▸ What this task involves
Find the lines below holding the word "facing" and copy each of them.

▸ Data for this task
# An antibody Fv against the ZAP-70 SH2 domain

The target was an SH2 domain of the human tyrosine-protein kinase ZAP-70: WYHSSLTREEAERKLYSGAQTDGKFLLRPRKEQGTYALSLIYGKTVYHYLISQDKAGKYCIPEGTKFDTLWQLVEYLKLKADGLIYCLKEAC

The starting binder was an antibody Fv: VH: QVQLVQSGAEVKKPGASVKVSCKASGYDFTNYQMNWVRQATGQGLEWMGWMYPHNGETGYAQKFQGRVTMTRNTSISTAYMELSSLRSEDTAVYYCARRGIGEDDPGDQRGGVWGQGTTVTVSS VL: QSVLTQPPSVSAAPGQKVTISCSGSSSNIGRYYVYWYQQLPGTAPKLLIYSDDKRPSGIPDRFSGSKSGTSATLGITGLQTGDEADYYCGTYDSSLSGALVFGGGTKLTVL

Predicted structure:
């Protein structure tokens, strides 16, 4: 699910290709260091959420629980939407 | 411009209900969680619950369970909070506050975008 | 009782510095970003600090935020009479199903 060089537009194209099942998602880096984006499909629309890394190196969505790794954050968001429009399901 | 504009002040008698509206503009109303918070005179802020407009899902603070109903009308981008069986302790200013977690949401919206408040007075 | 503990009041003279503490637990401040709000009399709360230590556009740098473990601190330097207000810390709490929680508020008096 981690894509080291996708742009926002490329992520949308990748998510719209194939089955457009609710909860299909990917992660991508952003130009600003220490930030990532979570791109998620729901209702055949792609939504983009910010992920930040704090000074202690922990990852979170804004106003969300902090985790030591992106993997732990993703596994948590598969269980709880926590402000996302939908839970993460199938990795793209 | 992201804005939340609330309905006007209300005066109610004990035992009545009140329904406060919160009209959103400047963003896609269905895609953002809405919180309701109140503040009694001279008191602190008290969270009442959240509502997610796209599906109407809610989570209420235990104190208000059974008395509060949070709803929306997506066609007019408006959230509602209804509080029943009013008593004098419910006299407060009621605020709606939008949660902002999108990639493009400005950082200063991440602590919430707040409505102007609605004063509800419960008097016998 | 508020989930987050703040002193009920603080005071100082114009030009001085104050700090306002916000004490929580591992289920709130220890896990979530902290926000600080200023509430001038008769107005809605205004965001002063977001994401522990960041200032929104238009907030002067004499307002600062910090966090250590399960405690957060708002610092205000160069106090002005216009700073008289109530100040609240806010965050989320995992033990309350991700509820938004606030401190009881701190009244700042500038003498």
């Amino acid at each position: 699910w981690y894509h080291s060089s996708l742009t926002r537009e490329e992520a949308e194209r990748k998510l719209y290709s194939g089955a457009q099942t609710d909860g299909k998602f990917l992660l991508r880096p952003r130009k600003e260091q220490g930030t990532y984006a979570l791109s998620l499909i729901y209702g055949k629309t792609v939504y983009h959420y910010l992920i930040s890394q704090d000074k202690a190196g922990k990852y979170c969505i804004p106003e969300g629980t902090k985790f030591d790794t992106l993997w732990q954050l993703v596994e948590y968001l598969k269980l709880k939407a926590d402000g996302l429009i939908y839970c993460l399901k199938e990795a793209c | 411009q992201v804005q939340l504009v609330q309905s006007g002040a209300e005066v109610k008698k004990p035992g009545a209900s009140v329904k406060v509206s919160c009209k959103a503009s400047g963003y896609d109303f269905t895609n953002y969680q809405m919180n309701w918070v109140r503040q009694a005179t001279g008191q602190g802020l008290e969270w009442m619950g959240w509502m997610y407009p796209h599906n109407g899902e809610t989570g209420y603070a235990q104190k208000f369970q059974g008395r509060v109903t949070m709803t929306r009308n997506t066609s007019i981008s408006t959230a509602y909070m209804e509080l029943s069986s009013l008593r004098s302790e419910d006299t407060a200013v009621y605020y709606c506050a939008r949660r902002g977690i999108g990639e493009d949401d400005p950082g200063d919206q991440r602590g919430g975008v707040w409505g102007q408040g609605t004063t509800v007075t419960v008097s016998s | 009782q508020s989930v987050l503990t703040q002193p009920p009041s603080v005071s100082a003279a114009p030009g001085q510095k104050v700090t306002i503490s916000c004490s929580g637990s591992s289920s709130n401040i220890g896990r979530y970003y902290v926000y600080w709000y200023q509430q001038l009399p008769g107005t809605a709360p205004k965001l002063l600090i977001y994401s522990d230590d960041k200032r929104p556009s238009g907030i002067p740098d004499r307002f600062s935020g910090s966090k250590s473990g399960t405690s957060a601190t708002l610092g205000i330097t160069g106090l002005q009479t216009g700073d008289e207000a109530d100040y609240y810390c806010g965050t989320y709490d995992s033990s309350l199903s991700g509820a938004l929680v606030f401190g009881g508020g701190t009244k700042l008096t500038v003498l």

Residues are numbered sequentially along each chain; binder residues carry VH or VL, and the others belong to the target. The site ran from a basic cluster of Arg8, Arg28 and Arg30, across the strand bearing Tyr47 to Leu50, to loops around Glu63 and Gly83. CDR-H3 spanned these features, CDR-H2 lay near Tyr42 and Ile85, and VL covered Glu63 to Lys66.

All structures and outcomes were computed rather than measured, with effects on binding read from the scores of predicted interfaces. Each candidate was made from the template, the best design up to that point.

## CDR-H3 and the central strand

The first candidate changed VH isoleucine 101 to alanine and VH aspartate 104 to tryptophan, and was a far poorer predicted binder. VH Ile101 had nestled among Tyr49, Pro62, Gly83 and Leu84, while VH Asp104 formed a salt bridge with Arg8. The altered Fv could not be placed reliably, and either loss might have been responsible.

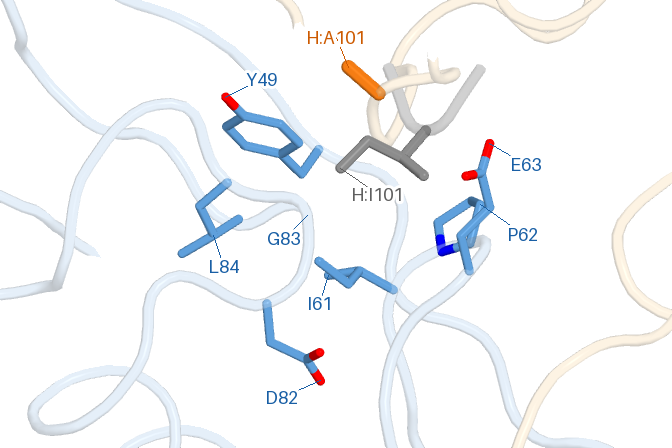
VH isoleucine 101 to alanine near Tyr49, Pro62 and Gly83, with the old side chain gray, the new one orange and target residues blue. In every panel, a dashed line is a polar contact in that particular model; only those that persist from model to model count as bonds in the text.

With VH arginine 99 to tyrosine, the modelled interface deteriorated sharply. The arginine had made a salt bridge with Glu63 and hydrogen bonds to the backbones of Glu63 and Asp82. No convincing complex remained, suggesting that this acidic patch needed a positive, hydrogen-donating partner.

--

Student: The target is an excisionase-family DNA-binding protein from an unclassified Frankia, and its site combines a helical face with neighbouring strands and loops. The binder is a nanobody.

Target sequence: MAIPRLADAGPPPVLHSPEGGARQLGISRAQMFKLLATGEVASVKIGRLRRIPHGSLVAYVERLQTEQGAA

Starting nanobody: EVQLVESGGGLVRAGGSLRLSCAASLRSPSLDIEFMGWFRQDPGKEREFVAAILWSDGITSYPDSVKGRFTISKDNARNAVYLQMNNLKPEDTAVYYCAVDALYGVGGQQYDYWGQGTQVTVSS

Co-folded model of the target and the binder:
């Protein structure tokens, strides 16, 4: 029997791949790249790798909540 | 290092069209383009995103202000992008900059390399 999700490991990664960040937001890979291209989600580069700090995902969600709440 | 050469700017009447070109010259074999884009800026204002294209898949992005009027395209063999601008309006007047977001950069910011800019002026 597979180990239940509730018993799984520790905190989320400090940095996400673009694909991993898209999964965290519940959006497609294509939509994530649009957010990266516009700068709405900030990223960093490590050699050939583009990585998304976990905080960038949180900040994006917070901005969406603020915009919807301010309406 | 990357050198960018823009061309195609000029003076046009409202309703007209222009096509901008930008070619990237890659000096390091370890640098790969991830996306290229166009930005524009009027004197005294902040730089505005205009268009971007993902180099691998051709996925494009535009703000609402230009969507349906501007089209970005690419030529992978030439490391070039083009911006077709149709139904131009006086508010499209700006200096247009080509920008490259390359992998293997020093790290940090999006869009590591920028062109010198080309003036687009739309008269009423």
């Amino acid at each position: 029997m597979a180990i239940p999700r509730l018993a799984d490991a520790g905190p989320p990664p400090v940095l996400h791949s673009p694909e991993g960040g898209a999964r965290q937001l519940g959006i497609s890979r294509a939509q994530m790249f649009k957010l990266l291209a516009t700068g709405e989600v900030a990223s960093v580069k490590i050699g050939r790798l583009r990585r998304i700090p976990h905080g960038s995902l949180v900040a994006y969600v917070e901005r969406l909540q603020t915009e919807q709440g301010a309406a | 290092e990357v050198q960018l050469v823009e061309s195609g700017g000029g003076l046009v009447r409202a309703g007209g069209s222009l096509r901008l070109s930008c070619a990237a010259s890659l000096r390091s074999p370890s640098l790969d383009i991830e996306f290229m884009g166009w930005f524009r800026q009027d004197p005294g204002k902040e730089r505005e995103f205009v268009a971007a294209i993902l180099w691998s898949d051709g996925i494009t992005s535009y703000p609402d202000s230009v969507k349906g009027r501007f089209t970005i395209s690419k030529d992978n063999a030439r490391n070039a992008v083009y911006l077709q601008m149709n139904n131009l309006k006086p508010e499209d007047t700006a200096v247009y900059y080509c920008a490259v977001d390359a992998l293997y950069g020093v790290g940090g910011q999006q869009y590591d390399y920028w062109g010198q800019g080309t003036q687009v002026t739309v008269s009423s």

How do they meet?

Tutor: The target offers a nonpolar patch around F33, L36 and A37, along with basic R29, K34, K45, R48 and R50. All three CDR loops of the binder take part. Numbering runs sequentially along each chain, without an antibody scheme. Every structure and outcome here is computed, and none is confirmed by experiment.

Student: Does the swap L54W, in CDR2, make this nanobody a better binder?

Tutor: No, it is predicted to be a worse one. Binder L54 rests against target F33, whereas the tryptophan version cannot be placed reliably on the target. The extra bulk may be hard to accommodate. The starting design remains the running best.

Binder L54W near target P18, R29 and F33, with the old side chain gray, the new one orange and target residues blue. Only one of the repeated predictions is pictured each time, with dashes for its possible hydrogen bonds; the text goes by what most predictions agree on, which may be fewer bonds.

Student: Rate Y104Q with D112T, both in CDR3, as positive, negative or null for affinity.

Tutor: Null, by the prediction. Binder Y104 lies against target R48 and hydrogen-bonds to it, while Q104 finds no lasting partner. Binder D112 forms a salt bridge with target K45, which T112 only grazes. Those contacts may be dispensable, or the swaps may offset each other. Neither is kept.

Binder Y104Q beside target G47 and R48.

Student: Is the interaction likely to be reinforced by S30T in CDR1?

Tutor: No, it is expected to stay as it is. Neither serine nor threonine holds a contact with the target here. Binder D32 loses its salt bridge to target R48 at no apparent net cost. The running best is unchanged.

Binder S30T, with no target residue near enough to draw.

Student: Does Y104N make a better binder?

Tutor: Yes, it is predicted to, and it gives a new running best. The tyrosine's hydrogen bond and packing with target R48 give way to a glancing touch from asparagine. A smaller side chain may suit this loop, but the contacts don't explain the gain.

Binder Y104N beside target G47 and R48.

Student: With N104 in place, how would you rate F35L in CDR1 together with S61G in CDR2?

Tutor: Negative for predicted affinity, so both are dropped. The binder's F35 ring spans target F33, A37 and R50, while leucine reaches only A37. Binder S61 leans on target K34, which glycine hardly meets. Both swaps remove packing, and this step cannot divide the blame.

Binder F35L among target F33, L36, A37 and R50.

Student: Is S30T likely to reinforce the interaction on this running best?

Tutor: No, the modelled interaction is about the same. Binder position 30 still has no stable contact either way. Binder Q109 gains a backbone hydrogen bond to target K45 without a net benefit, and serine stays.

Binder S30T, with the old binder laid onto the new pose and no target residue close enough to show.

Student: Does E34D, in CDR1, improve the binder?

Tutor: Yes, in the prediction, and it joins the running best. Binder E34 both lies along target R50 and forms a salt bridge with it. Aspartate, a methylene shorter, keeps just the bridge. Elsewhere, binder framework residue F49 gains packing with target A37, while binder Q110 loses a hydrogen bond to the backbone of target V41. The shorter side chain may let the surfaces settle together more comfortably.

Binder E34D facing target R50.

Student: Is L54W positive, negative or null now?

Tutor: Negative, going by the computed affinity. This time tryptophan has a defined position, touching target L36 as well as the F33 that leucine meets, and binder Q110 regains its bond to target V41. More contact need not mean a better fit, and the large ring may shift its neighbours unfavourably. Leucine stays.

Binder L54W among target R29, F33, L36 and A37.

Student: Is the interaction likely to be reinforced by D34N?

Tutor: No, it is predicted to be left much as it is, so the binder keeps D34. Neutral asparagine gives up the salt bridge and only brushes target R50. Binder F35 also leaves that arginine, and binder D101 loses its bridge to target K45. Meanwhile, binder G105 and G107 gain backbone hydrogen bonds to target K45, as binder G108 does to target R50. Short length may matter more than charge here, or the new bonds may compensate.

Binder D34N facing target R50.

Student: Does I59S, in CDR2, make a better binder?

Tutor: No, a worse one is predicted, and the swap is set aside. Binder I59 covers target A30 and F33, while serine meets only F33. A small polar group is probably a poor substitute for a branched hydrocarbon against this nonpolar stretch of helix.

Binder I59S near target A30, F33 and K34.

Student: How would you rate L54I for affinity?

▸ Solution to this problem
Binder E34D facing target R50.
Binder D34N facing target R50.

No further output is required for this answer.